From the above comparative analysis of the prediction results, it can be concluded that the streamflow series is a non-stationary sequence, and using a single machine learning method cannot accurately capture the complex characteristics of streamflow. The CEEMDAN–SE–BiLSTM coupled model can effectively decompose complex time series, facilitate the extraction of underlying feature indicators, and enhance the learning and prediction of the BiLSTM model. This approach significantly improves the accuracy of streamflow prediction.

Conclusion

To address the challenges posed by the nonlinear and non-stationary characteristics of daily streamflow time series, this study proposes a novel model, the CEEMDAN–SE–BiLSTM coupled model, based on the “decomposition-reconstruction-ensemble” concept. The effectiveness of this coupled model in daily streamflow prediction was evaluated using data from the Huayuankou Hydrological Station in the lower reaches of the Yellow River. Comparative analysis was performed against the prediction results of the CEEMDAN–SE–LSTM, CEEMDAN–BiLSTM, and BiLSTM coupled models, leading to the following conclusions:

  1. (1)

    The results of daily flow prediction at the Huayuankou Hydrological Station on the lower reaches of the Yellow River show that the coupled CEEMDAN–SE–BiLSTM model proposed in this paper has good accuracy and robustness. The decision coefficient of this model is 0.9706, which is the highest among the four models, and its RMSE and MAE are 139.73 m3/s and 87.67 m3/s, respectively, which are reduced compared with other models.

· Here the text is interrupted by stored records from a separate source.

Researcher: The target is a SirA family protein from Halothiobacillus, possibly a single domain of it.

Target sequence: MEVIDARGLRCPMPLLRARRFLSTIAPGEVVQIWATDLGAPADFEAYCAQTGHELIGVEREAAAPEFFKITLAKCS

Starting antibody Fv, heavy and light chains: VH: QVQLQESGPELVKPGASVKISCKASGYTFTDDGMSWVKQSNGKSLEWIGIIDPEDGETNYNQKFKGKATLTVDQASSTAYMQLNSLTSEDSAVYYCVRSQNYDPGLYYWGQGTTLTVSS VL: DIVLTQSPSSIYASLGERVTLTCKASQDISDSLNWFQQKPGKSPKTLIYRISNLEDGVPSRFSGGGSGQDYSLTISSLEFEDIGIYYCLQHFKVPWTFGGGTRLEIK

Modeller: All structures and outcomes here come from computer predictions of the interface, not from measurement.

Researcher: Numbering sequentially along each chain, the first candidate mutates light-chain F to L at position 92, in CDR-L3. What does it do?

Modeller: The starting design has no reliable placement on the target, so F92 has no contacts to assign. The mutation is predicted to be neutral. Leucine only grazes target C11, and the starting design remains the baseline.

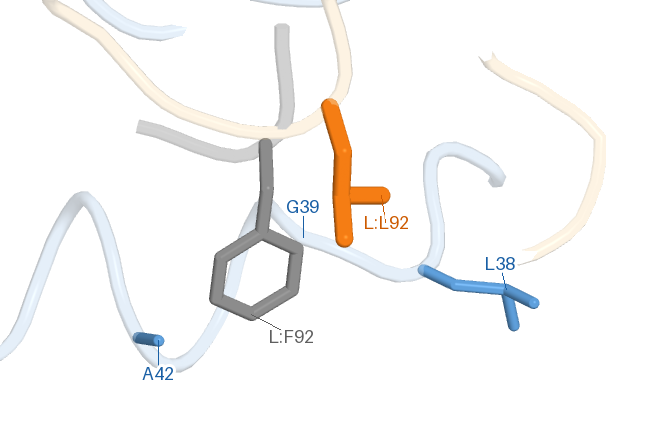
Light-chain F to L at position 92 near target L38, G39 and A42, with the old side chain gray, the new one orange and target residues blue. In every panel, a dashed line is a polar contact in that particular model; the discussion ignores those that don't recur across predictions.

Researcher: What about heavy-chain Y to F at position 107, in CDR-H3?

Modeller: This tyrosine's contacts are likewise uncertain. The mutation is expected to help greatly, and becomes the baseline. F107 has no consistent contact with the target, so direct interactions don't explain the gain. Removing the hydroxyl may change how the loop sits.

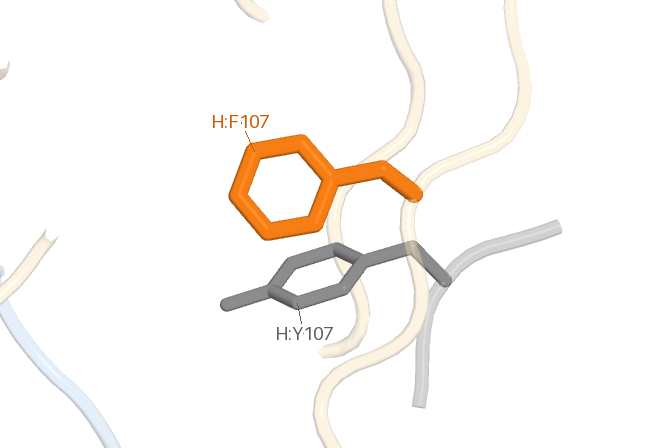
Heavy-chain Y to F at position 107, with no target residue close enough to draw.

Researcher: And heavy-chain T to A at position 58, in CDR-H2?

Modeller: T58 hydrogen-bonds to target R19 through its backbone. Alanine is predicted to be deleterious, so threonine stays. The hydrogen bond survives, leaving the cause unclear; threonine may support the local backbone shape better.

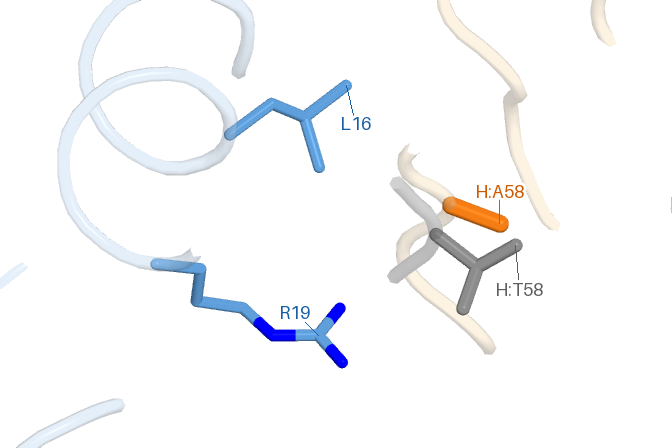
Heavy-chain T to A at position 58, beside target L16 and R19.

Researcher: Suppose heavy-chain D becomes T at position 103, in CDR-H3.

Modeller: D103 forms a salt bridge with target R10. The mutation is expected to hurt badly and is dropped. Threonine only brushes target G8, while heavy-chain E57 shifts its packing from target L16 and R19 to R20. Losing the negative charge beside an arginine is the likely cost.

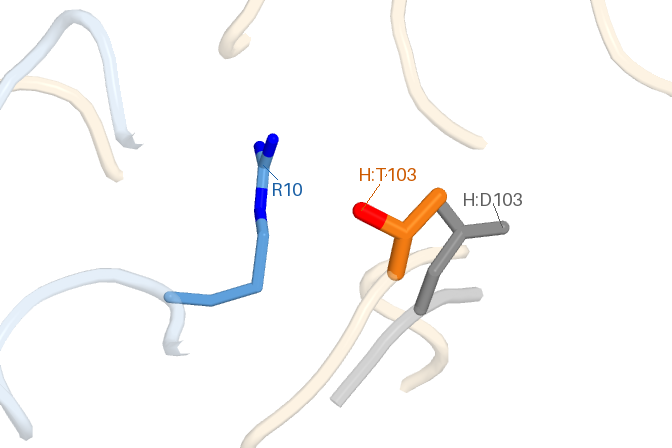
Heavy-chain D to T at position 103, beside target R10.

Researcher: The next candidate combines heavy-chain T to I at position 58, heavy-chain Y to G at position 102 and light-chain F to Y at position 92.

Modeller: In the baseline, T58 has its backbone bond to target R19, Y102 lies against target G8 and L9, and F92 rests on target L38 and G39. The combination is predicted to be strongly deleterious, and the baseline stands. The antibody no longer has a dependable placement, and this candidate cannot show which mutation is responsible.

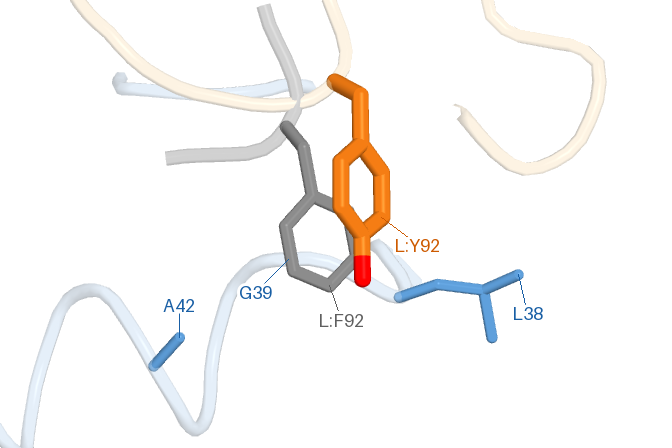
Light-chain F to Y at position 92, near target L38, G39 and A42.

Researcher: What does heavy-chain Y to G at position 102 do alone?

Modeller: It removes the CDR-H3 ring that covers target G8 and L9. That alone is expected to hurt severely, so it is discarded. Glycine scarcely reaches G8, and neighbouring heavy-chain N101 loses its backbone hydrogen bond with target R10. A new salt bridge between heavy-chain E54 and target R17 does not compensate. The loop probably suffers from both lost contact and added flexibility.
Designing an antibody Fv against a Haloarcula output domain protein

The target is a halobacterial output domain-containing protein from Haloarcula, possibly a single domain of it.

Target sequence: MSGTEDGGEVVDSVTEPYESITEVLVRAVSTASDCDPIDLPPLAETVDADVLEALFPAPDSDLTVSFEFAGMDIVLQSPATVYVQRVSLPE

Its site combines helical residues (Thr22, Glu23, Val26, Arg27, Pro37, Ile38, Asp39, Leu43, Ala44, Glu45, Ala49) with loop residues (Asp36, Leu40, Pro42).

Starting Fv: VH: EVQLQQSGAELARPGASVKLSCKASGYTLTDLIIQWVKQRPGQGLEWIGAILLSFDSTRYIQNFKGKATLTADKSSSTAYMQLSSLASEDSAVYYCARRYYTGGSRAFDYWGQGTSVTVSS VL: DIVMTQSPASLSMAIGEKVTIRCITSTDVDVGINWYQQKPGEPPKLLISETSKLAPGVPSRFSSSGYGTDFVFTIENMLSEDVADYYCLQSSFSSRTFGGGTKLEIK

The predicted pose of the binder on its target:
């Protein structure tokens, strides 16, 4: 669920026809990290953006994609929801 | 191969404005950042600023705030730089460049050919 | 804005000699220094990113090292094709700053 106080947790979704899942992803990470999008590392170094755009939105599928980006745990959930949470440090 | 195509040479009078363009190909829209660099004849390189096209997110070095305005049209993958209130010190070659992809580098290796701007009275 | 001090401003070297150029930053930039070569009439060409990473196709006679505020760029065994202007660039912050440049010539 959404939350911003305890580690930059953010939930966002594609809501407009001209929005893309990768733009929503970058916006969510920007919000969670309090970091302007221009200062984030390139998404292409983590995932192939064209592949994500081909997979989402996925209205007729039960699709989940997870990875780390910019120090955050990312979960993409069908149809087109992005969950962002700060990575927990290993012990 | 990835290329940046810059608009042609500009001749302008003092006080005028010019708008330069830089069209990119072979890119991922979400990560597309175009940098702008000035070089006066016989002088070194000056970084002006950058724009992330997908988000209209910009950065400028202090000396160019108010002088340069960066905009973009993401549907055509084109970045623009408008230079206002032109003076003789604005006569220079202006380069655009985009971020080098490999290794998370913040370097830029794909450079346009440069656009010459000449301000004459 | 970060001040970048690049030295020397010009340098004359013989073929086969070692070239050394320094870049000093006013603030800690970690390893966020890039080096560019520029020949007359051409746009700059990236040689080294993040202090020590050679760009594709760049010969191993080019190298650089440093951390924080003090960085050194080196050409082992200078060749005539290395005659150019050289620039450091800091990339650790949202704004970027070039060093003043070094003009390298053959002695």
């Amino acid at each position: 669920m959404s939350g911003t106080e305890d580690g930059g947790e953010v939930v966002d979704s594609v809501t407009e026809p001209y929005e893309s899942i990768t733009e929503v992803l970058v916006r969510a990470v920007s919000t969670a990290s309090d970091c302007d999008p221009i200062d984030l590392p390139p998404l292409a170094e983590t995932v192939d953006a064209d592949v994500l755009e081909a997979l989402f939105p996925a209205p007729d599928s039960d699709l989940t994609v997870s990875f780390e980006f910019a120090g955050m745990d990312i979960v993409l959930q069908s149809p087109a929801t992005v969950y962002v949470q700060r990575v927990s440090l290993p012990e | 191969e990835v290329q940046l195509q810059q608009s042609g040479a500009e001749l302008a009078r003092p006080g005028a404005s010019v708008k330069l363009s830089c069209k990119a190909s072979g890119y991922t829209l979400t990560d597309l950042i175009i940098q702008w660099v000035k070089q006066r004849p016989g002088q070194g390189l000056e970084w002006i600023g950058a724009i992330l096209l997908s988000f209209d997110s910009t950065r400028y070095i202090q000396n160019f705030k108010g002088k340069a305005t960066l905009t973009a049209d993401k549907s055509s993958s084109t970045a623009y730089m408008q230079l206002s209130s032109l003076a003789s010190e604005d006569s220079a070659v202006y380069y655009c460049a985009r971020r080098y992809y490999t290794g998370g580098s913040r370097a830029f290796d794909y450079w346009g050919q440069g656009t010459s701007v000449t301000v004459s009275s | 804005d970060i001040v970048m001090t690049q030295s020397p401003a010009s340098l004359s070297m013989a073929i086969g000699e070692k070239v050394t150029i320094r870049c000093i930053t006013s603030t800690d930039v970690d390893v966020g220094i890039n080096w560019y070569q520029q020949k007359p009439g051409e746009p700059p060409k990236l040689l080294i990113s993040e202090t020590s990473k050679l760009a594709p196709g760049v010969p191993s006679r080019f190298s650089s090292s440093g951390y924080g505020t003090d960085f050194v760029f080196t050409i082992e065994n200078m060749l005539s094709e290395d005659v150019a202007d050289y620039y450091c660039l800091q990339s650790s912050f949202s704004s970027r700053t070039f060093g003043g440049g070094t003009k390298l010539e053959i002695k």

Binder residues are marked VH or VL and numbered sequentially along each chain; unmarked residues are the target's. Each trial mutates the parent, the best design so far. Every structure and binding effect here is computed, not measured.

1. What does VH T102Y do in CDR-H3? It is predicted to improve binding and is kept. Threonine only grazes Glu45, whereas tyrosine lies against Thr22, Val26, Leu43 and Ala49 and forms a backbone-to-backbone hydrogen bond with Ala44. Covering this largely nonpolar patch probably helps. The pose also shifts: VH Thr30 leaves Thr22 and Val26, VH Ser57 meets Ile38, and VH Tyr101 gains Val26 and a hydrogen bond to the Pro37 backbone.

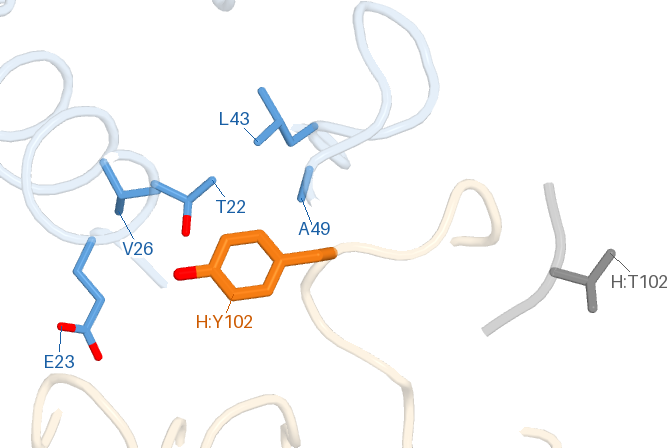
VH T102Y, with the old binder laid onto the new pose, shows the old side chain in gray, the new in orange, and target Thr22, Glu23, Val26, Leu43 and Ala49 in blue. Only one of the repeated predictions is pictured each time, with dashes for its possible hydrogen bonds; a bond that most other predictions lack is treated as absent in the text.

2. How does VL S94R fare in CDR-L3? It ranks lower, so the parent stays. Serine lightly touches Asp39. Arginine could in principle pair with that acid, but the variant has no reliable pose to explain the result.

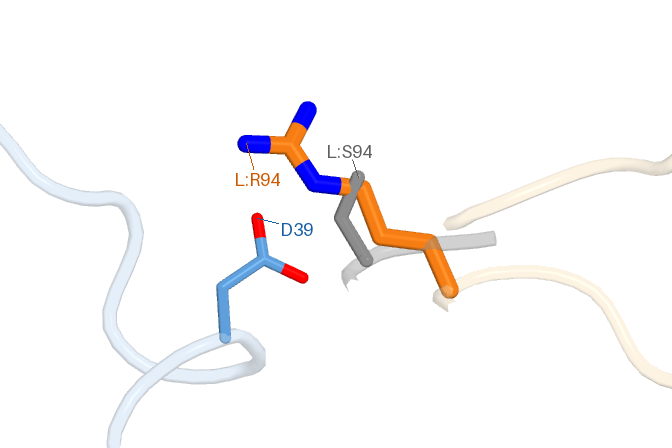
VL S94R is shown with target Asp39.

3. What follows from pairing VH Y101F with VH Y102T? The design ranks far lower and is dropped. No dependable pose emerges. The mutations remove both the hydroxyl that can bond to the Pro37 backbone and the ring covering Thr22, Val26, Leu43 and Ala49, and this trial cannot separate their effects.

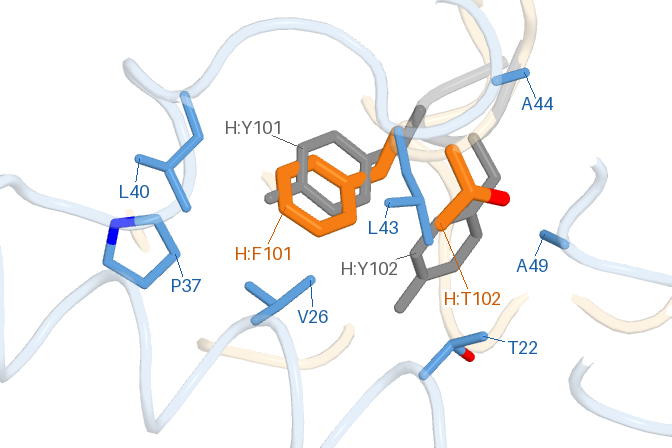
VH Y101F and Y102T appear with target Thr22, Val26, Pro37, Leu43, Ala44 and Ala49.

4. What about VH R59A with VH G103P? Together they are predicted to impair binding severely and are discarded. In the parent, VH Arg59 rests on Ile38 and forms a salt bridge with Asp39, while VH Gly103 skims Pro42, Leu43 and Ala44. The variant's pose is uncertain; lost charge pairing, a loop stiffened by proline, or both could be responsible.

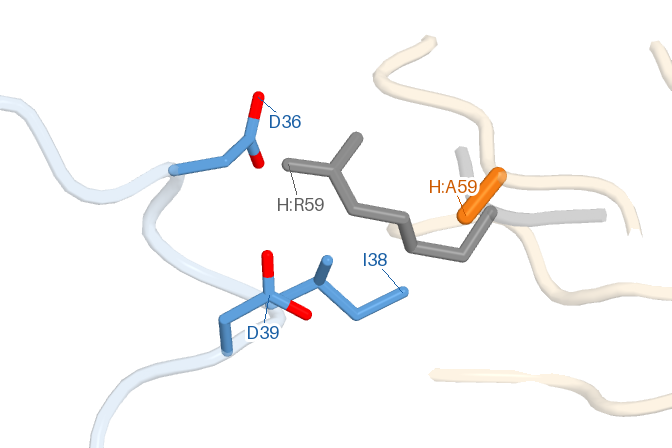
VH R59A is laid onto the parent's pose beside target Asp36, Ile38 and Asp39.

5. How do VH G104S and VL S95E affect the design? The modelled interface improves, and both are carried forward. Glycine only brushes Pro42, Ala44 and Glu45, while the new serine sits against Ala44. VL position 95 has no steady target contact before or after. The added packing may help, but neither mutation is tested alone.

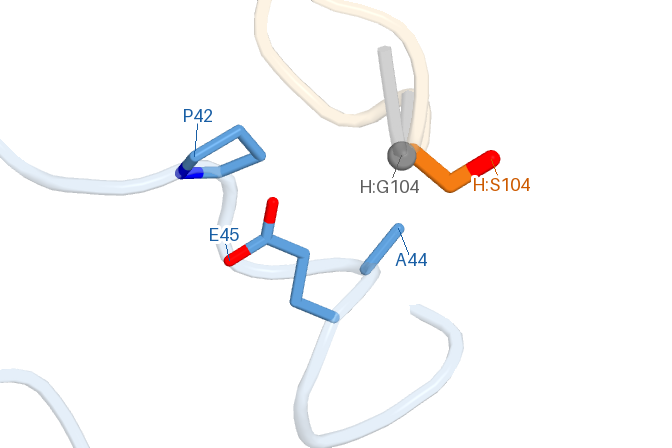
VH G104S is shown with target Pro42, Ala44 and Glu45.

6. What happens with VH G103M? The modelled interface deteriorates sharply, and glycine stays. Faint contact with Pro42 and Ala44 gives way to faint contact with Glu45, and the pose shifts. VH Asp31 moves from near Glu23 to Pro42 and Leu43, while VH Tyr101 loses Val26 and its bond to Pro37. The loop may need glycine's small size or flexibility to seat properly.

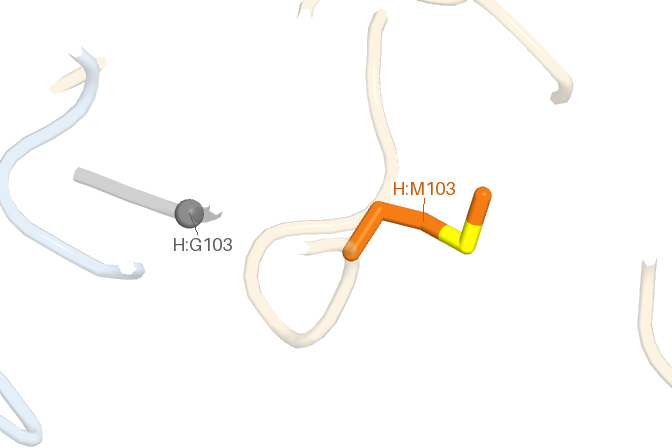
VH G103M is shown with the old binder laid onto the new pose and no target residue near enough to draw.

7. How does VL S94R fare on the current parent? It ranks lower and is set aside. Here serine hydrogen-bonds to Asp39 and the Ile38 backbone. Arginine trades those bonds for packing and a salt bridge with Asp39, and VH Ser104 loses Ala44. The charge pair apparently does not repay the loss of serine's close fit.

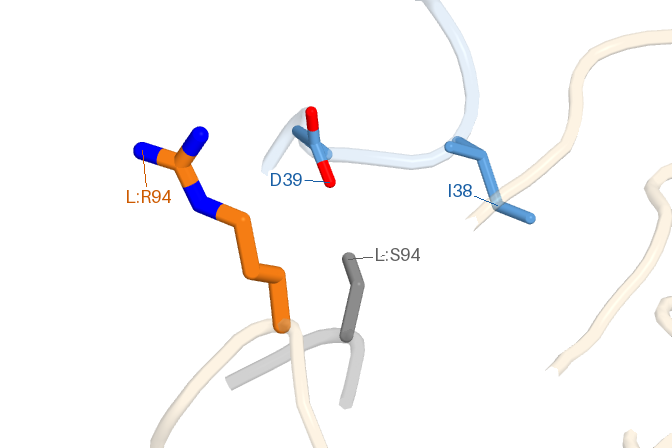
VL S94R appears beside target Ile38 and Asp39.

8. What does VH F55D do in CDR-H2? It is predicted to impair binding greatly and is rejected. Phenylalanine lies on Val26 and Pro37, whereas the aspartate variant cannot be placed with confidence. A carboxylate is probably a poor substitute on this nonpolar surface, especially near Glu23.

This indicates that the CEEMDAN–SE–BiLSTM coupled model for daily flow prediction is feasible and can be effectively used for time series analysis in hydrology and related fields to guide the rational development and improved utilization of water resources.

  2. (2)

    The CEEMDAN–SE–BiLSTM coupled model proposed in this study, with its systematic approach involving data preprocessing, decomposition, reconstruction, ensemble, and prediction, offers significant benefits in terms of reducing prediction errors, enhancing data fitting capacity, and improving model stability. It can be regarded as a valuable method for enhancing and expanding short- to medium-term streamflow prediction capabilities.

  3. (3)

    Despite the promising applications of the CEEMDAN–SE–BiLSTM coupled model, which benefits from its effective decomposition algorithm, stable and efficient integration and reconstruction capability, and reliable prediction performance, it also has inherent limitations. One such limitation is the inability to incorporate the lag effect of physical mechanisms, such as precipitation, on streamflow, as the model solely relies on the streamflow time series as input. This aspect highlights the need for future research to address this limitation and explore ways to incorporate additional variables to enhance the model's predictive capabilities.